Studies in western populations have shown a positive association between depression and cardiovascular disease (CVD) and all-cause mortality. The association with depressive symptoms seems to be graded, rather than limited to the presence versus the absence of depression. Evidence from populations with potentially different patterns of confounders helps to address the consistency of these findings. The objective of the study was to investigate the association between depressive symptoms and all-cause and CVD mortality in populations of Central and Eastern Europe.

Study design:

This was a prospective cohort study.

Methods:

A total of 24,542 participants aged 45-69 years, randomly selected from populations of Novosibirsk (Russia), Krakow (Poland) and six Czech towns, were included.

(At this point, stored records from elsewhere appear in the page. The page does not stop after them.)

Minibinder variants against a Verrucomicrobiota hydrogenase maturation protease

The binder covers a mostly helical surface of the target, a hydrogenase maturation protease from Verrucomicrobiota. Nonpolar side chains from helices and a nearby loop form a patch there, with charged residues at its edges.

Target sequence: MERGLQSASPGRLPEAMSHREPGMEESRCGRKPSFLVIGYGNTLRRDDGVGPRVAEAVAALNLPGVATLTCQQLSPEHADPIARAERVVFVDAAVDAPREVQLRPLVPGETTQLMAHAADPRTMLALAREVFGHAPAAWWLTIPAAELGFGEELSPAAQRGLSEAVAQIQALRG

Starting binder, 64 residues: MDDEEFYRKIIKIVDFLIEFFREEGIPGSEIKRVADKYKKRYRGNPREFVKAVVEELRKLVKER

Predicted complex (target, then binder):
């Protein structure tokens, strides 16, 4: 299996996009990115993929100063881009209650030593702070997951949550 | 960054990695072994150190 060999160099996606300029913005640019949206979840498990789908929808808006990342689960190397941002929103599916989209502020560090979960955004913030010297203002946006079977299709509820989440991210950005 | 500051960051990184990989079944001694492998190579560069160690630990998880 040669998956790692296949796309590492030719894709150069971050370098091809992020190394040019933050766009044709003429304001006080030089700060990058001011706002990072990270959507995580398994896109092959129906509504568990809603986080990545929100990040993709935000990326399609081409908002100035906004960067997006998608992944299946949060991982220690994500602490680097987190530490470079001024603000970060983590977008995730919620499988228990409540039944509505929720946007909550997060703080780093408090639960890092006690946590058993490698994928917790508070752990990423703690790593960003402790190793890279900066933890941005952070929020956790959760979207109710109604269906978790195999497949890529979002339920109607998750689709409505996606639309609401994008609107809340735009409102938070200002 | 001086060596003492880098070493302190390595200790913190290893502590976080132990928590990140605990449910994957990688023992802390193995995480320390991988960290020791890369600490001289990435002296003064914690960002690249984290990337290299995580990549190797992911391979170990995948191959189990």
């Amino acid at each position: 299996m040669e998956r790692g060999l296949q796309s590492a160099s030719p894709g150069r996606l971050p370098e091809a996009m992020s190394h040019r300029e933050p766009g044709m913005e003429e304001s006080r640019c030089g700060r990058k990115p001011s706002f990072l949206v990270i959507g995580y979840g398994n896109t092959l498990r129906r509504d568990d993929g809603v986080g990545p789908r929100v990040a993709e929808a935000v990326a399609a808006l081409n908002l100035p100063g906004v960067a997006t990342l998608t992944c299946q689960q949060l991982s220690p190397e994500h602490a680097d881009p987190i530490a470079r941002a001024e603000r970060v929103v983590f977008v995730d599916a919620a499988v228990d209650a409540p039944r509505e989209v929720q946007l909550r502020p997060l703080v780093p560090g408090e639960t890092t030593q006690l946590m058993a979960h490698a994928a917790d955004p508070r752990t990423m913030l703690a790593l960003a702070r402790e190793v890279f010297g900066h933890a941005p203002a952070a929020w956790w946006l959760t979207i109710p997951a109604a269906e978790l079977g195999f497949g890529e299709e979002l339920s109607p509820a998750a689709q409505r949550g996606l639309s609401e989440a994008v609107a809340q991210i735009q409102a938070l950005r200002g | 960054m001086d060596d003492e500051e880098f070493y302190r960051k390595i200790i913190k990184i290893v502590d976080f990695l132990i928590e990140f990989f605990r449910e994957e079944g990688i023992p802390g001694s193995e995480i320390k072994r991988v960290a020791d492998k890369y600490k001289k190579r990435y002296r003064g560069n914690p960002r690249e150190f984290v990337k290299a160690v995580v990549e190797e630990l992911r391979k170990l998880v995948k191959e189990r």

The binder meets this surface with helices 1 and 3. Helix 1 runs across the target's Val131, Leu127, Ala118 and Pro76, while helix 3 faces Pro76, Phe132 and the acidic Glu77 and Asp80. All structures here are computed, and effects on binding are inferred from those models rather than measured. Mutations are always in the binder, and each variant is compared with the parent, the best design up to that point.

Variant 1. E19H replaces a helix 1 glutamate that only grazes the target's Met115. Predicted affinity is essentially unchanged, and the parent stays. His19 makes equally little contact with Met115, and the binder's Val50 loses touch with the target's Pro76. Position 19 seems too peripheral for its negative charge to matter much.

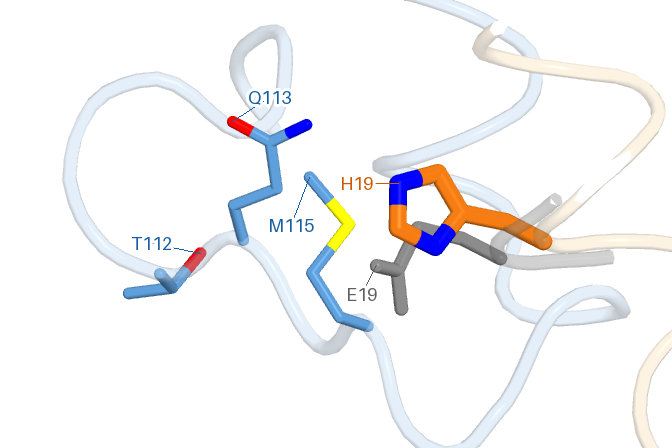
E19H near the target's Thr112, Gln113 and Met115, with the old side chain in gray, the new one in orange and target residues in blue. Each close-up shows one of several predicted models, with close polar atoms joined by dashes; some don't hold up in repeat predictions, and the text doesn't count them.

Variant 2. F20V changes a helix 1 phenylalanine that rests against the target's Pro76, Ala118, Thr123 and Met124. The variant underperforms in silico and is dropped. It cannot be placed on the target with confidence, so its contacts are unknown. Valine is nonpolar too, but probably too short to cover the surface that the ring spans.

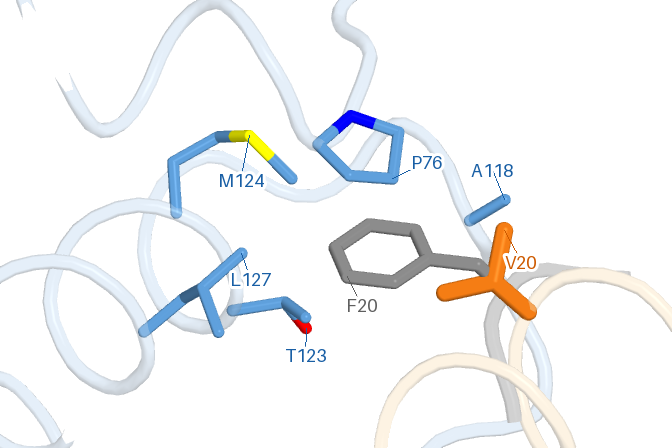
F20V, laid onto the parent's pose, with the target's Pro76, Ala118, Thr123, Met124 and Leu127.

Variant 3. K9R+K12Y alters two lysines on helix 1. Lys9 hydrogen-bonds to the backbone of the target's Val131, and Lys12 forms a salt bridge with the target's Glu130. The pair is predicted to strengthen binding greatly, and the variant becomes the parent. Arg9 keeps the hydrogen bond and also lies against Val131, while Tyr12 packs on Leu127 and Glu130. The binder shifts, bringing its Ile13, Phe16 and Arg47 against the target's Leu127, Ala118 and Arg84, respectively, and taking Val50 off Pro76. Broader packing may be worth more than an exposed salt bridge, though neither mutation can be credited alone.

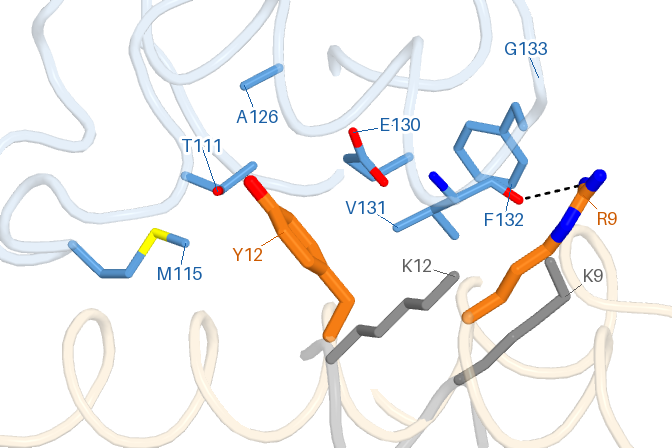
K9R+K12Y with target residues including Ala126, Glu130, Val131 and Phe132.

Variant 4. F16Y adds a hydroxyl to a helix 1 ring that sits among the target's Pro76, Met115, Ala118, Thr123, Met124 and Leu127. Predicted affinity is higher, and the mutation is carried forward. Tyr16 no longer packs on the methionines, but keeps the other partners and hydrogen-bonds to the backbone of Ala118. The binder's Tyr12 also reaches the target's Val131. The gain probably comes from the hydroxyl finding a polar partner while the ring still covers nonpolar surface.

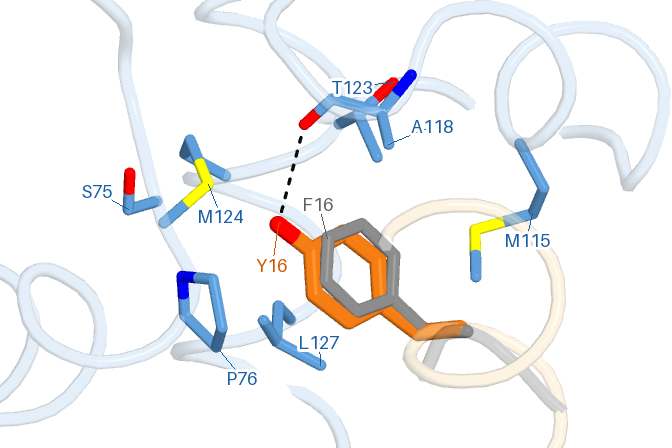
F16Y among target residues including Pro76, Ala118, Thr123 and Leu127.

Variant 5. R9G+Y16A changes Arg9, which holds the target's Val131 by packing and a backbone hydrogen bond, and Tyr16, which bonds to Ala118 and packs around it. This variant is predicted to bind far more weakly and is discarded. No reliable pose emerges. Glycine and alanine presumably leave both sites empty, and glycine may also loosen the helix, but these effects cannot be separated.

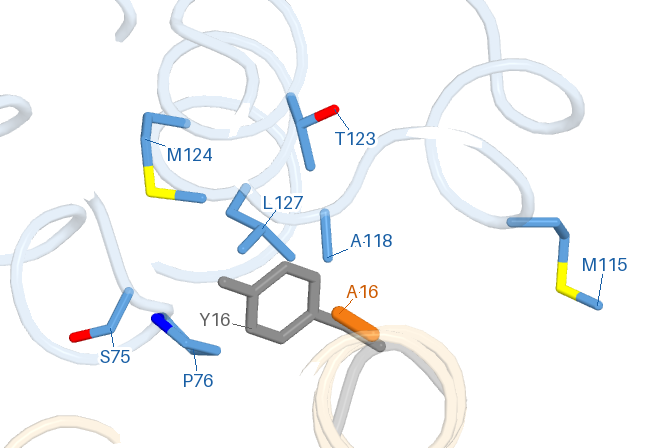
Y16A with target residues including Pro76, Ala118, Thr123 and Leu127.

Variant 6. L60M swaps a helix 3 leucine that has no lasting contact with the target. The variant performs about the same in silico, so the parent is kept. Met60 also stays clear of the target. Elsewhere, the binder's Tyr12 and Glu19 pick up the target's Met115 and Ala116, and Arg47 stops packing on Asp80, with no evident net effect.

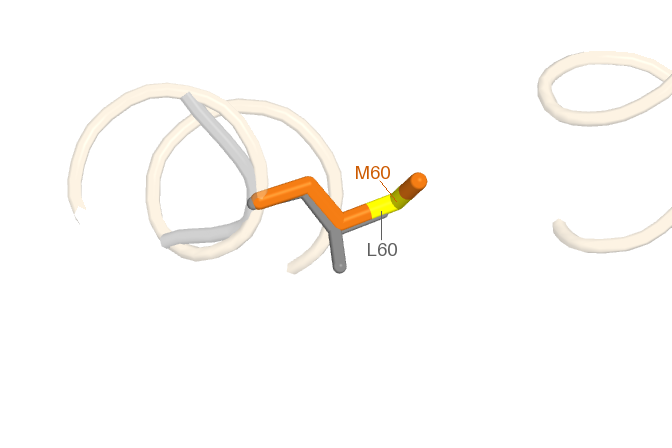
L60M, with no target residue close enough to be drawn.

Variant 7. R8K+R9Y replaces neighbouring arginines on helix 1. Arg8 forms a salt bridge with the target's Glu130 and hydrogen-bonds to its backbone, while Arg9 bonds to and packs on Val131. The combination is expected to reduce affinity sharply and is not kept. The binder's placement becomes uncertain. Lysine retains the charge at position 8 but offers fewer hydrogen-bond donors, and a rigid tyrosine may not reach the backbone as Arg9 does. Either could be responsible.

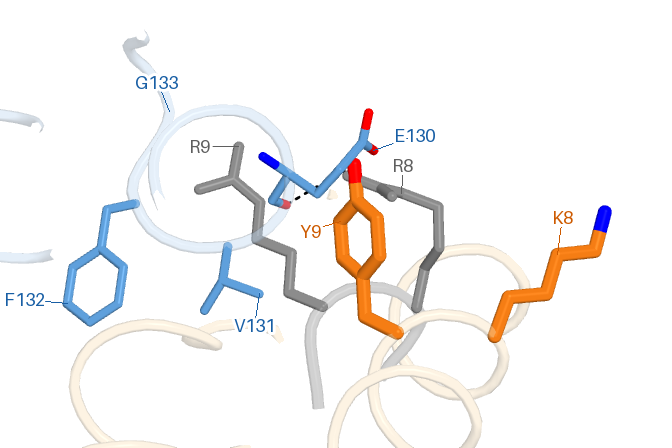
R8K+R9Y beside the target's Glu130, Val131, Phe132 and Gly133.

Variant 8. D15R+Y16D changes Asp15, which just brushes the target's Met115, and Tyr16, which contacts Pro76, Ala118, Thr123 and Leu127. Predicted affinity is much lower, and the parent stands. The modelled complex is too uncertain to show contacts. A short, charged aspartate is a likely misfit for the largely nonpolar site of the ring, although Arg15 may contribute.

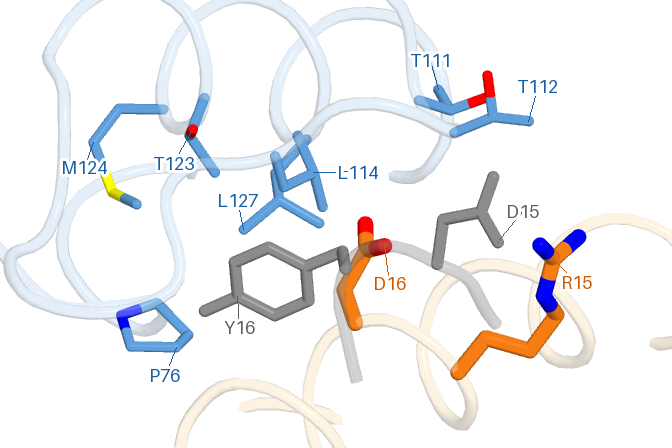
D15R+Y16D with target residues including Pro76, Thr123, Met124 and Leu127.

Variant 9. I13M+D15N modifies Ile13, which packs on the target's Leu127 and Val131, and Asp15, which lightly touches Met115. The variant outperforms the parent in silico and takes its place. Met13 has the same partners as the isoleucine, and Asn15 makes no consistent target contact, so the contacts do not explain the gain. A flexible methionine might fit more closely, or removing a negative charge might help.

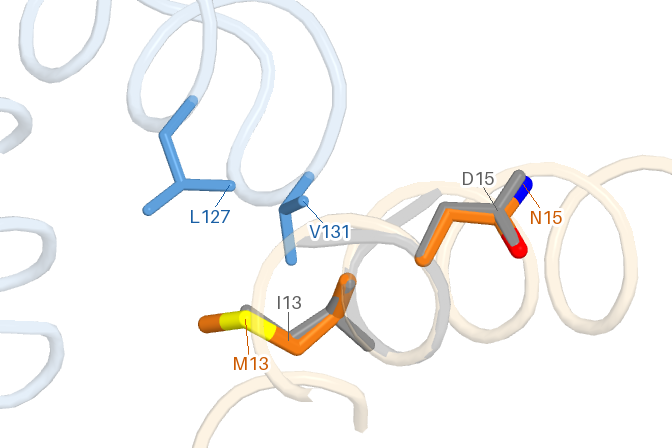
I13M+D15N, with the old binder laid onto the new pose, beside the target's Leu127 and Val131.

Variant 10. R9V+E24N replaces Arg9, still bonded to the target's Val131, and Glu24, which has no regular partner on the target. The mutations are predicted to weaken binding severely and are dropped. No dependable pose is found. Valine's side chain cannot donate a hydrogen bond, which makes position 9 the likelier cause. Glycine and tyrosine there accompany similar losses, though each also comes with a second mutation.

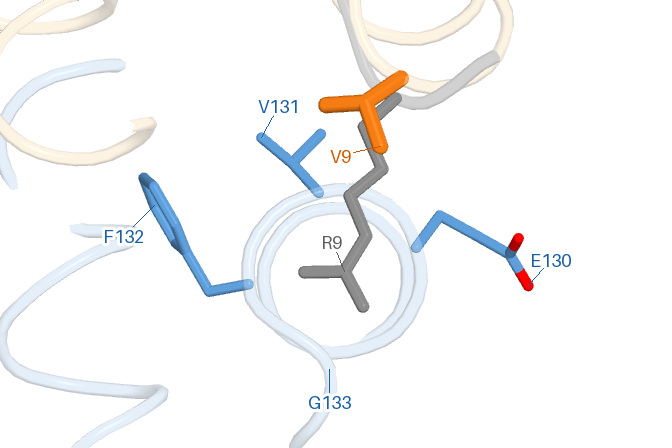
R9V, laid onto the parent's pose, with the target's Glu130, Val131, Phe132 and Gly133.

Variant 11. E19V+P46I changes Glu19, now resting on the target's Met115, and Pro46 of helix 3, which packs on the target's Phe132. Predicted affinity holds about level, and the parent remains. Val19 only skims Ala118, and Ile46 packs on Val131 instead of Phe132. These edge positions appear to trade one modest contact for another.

Depressive symptoms, assessed by the 20-item Center for Epidemiologic Studies Depression (CES-D) scale, were used as both continuous and categorical variables. Data on deaths were obtained from local or national death registers. Associations between depression and mortality were assessed using Cox proportional hazards models.

Results:

Over a median of 7 years, 2091 deaths from all causes and 850 CVD deaths occurred in the cohorts. There was a graded association between CES-D score and mortality; the hazard ratio (HR) of CVD mortality for a 1 SD increase in CES-D was 1.20 (95% confidence interval (CI): 1.16-1.24) in men and 1.23 (95% CI: 1.12-1.35) in women; for all-cause mortality, the HRs were 1.13 (95% CI: 1.09-1.18) and 1.17 (95% CI: 1.10-1.25), respectively. The results were similar across countries.

Conclusions:

Depressive symptoms predicted CVD and all-cause mortality independently of a wide range of potential confounders. The association followed a gradient and increased mortality risks were associated with scores below the cut-offs that are commonly used to define ‘depression’.